Exercise instructions
When you repeat the entries below, please keep them exact and leave out the pictures.

Given data
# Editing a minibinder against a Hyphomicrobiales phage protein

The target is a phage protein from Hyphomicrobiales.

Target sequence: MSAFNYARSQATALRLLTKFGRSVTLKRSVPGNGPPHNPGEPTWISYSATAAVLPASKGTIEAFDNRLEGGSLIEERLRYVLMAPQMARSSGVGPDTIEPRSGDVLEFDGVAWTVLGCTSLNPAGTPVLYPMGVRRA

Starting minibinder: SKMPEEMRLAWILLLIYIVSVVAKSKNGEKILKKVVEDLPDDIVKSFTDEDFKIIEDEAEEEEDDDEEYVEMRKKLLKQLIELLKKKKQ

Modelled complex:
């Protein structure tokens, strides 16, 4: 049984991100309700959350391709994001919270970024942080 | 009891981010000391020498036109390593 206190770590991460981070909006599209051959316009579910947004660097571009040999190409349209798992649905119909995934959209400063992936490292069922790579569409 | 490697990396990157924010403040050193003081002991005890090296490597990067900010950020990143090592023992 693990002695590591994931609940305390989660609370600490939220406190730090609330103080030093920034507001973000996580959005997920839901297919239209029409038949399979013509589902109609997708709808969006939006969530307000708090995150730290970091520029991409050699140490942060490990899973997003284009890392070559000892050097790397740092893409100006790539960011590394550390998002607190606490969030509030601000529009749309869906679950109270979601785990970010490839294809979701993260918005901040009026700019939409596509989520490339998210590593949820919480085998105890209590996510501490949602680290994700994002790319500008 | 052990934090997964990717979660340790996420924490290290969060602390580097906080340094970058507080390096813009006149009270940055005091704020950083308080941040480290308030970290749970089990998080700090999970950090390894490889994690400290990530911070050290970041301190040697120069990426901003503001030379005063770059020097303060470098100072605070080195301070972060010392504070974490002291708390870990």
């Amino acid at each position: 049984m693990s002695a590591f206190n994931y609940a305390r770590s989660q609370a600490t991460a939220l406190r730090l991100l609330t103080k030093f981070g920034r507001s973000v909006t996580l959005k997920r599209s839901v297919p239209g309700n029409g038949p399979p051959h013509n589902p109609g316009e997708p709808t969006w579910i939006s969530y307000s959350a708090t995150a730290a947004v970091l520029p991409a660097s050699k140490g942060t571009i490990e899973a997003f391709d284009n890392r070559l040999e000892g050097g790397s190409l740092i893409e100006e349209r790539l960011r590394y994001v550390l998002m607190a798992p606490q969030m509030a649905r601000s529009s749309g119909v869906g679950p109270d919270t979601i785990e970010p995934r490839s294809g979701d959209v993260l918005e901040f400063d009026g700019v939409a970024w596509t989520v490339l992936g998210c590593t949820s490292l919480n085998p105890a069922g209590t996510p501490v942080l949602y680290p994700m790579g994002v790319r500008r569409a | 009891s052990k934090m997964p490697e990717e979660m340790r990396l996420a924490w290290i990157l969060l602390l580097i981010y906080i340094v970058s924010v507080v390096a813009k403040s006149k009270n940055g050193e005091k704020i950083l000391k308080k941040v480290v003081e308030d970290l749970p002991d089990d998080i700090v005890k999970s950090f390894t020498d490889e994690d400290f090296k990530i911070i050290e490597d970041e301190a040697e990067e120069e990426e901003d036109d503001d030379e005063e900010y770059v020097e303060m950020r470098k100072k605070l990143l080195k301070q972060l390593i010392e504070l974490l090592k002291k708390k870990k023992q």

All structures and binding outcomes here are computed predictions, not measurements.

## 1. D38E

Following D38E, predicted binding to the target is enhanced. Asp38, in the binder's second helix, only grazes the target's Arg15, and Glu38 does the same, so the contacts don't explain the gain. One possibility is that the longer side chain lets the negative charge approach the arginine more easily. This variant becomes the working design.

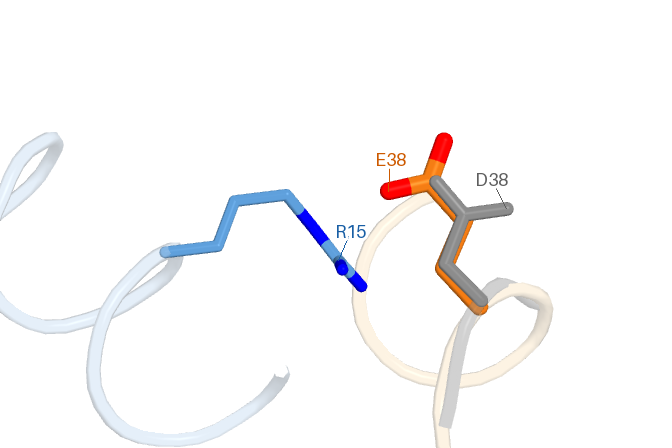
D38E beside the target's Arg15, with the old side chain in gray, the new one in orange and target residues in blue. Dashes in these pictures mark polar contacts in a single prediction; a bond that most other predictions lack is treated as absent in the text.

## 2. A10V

Solution
# Editing a minibinder against a Hyphomicrobiales phage protein

The target is a phage protein from Hyphomicrobiales.

Target sequence: MSAFNYARSQATALRLLTKFGRSVTLKRSVPGNGPPHNPGEPTWISYSATAAVLPASKGTIEAFDNRLEGGSLIEERLRYVLMAPQMARSSGVGPDTIEPRSGDVLEFDGVAWTVLGCTSLNPAGTPVLYPMGVRRA

Starting minibinder: SKMPEEMRLAWILLLIYIVSVVAKSKNGEKILKKVVEDLPDDIVKSFTDEDFKIIEDEAEEEEDDDEEYVEMRKKLLKQLIELLKKKKQ

Modelled complex:
């Protein structure tokens, strides 16, 4: 049984991100309700959350391709994001919270970024942080 | 009891981010000391020498036109390593 206190770590991460981070909006599209051959316009579910947004660097571009040999190409349209798992649905119909995934959209400063992936490292069922790579569409 | 490697990396990157924010403040050193003081002991005890090296490597990067900010950020990143090592023992 693990002695590591994931609940305390989660609370600490939220406190730090609330103080030093920034507001973000996580959005997920839901297919239209029409038949399979013509589902109609997708709808969006939006969530307000708090995150730290970091520029991409050699140490942060490990899973997003284009890392070559000892050097790397740092893409100006790539960011590394550390998002607190606490969030509030601000529009749309869906679950109270979601785990970010490839294809979701993260918005901040009026700019939409596509989520490339998210590593949820919480085998105890209590996510501490949602680290994700994002790319500008 | 052990934090997964990717979660340790996420924490290290969060602390580097906080340094970058507080390096813009006149009270940055005091704020950083308080941040480290308030970290749970089990998080700090999970950090390894490889994690400290990530911070050290970041301190040697120069990426901003503001030379005063770059020097303060470098100072605070080195301070972060010392504070974490002291708390870990």
């Amino acid at each position: 049984m693990s002695a590591f206190n994931y609940a305390r770590s989660q609370a600490t991460a939220l406190r730090l991100l609330t103080k030093f981070g920034r507001s973000v909006t996580l959005k997920r599209s839901v297919p239209g309700n029409g038949p399979p051959h013509n589902p109609g316009e997708p709808t969006w579910i939006s969530y307000s959350a708090t995150a730290a947004v970091l520029p991409a660097s050699k140490g942060t571009i490990e899973a997003f391709d284009n890392r070559l040999e000892g050097g790397s190409l740092i893409e100006e349209r790539l960011r590394y994001v550390l998002m607190a798992p606490q969030m509030a649905r601000s529009s749309g119909v869906g679950p109270d919270t979601i785990e970010p995934r490839s294809g979701d959209v993260l918005e901040f400063d009026g700019v939409a970024w596509t989520v490339l992936g998210c590593t949820s490292l919480n085998p105890a069922g209590t996510p501490v942080l949602y680290p994700m790579g994002v790319r500008r569409a | 009891s052990k934090m997964p490697e990717e979660m340790r990396l996420a924490w290290i990157l969060l602390l580097i981010y906080i340094v970058s924010v507080v390096a813009k403040s006149k009270n940055g050193e005091k704020i950083l000391k308080k941040v480290v003081e308030d970290l749970p002991d089990d998080i700090v005890k999970s950090f390894t020498d490889e994690d400290f090296k990530i911070i050290e490597d970041e301190a040697e990067e120069e990426e901003d036109d503001d030379e005063e900010y770059v020097e303060m950020r470098k100072k605070l990143l080195k301070q972060l390593i010392e504070l974490l090592k002291k708390k870990k023992q």

All structures and binding outcomes here are computed predictions, not measurements.

## 1. D38E

Following D38E, predicted binding to the target is enhanced. Asp38, in the binder's second helix, only grazes the target's Arg15, and Glu38 does the same, so the contacts don't explain the gain. One possibility is that the longer side chain lets the negative charge approach the arginine more easily. This variant becomes the working design.

D38E beside the target's Arg15, with the old side chain in gray, the new one in orange and target residues in blue. Dashes in these pictures mark polar contacts in a single prediction; a bond that most other predictions lack is treated as absent in the text.

## 2. A10V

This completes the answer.